Driving commercial and political engagement between Asia, the Middle East and Europe
Driving commercial and political engagement between Asia, the Middle East and Europe
As the focus on critical minerals in global trade increases Asia House Senior Advisor Daniel Worrall highlights the current dynamics impacting supply chains for a range of key commodities. With contributions from Matilda Buchan, Research Analyst.
Key takeaways
Introduction
A significant number of articles and reports have been published in recent years on the importance of critical minerals, along with potential risks in their supply chains. This is unsurprising considering demand for minerals and metals such as lithium, copper, cobalt, nickel, and rare earths, is expected to more than double by 2030 [1] as countries seek to decarbonise their energy systems, invest in new defence technologies, and expand data/digital based industries. The construction and use of electric vehicles, wind turbines, solar panels, advanced radars, and data centres all require access to scarce and in many cases geographically concentrated mineral inputs.
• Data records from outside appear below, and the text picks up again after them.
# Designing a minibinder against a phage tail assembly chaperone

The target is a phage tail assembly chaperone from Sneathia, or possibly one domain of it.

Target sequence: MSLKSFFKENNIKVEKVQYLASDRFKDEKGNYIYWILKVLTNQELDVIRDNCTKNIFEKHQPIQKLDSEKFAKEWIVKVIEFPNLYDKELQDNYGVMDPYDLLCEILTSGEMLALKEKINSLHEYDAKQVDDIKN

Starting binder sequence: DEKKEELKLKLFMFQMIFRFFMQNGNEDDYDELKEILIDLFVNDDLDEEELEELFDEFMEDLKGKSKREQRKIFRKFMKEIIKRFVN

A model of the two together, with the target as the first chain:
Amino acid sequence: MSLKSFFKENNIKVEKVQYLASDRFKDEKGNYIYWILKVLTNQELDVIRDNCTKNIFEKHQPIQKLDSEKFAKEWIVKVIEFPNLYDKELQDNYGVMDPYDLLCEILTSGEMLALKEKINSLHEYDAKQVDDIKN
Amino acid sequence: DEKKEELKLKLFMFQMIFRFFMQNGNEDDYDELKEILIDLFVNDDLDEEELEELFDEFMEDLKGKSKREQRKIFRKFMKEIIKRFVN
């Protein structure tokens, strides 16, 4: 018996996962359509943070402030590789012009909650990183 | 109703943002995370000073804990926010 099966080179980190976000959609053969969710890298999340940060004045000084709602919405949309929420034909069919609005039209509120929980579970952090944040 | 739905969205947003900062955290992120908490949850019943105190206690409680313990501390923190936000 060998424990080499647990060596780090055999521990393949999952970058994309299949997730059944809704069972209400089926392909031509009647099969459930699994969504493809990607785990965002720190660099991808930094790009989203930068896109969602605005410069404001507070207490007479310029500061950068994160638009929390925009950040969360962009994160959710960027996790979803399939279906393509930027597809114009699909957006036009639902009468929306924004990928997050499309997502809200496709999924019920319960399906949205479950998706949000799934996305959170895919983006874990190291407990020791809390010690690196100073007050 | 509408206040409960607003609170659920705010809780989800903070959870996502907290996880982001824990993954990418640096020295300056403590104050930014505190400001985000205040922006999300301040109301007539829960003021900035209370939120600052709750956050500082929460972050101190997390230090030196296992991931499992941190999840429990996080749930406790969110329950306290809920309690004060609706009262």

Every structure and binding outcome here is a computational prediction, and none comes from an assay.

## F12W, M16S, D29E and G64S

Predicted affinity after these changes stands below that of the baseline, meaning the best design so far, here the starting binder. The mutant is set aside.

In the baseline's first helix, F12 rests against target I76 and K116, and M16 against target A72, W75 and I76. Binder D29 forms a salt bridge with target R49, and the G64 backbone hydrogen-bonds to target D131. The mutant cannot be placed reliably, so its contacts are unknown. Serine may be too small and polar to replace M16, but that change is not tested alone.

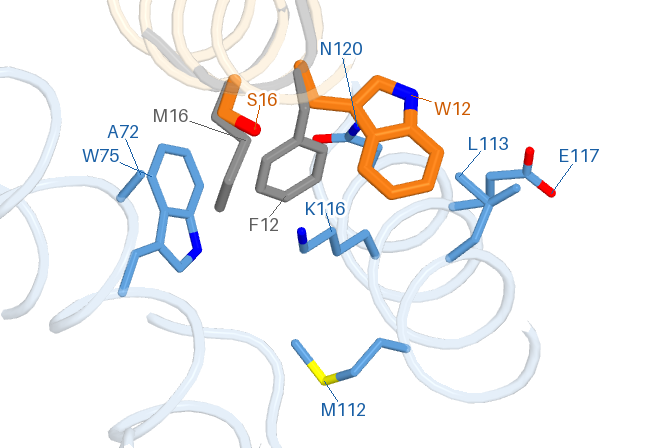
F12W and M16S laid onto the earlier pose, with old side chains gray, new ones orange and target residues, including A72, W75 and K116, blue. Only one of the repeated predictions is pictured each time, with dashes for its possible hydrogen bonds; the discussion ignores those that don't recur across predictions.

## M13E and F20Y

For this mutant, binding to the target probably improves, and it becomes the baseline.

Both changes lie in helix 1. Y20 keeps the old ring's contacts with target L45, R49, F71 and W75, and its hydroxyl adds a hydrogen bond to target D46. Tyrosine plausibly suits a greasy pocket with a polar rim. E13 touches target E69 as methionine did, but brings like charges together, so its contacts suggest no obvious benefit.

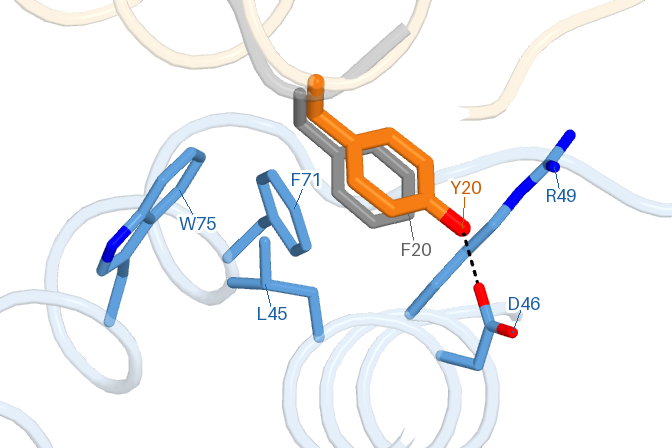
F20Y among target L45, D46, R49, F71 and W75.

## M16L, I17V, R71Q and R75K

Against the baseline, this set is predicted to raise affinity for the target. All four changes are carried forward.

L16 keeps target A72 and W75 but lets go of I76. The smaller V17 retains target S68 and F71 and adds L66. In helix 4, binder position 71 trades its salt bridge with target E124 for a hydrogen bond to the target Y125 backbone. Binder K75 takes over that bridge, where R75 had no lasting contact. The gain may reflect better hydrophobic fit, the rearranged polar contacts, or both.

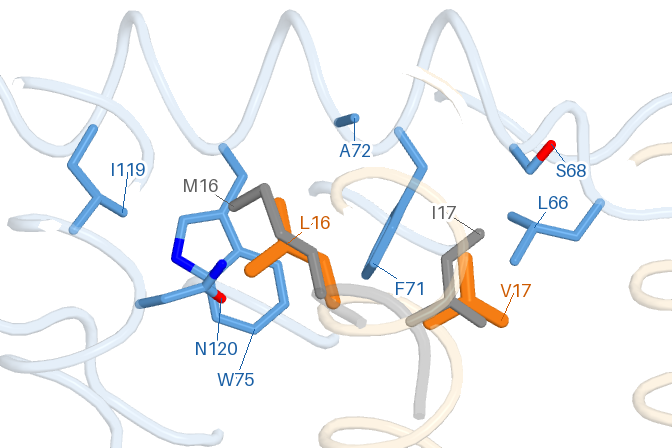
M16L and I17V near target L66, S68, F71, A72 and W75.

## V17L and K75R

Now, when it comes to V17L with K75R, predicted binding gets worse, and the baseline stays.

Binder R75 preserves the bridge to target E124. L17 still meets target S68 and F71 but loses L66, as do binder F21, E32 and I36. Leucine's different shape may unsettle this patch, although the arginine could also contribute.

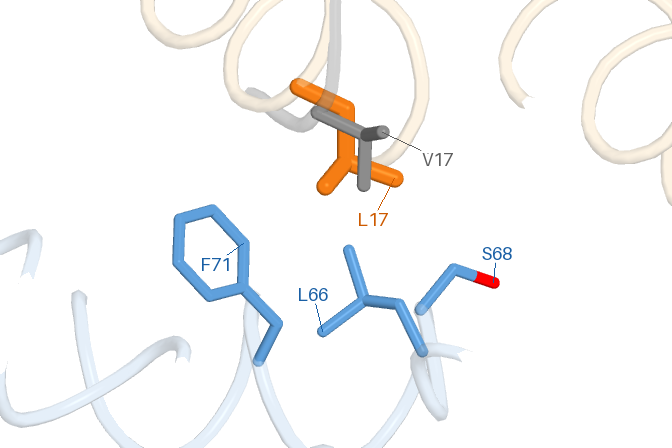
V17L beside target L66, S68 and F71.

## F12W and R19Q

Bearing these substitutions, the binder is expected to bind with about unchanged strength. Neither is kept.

While there is no definitive definition of what constitutes a critical mineral, multiple governments have released independent lists of what they view as nationally critical based on domestic industrial demand and supply expectations. There are notable overlaps: seven minerals currently appear on all published government lists, namely cobalt, gallium, lithium, platinum, neodymium, dysprosium, and terbium [2].
The role of trade and key Asian markets
In January 2024, World Trade Organization (WTO) analysis found that annual trade in energy-related critical minerals had increased from $53 billion to $378 billion over the past 20 years [3]. While trade flows are mineral specific, at a macro level the key mining countries of minerals and rare earths are China, Democratic Republic of Congo (DRC), Australia, Chile, and Indonesia, with processing concentrated in China and Indonesia.
China will be a central player in critical minerals at least for the medium term. It currently accounts for around 60 per cent of the world’s rare earth mining production, but close to 90 per cent of processing and refining. In addition, China is also an active international investor in new and existing mining projects across Asia and Africa – for example, in cobalt-producing mines in DRC – often with direct or indirect state support.
Access to critical minerals and know-how has not been immune to increased geopolitical tensions. In 2023 China imposed export controls on gallium, germanium, and graphite (used in electronic circuits, semiconductors, and batteries, respectively). In December it said it was banning the export of technologies used in rare earth extraction and separation. While “national security” has frequently been given as the rationale, these actions are most likely in response to U.S. foreign policy and specific U.S. and partners export restrictions in other areas, e.g. microchips.
China accounts for 98 per cent of the world’s gallium raw production, 92 per cent of germanium, and 66 percent of graphite.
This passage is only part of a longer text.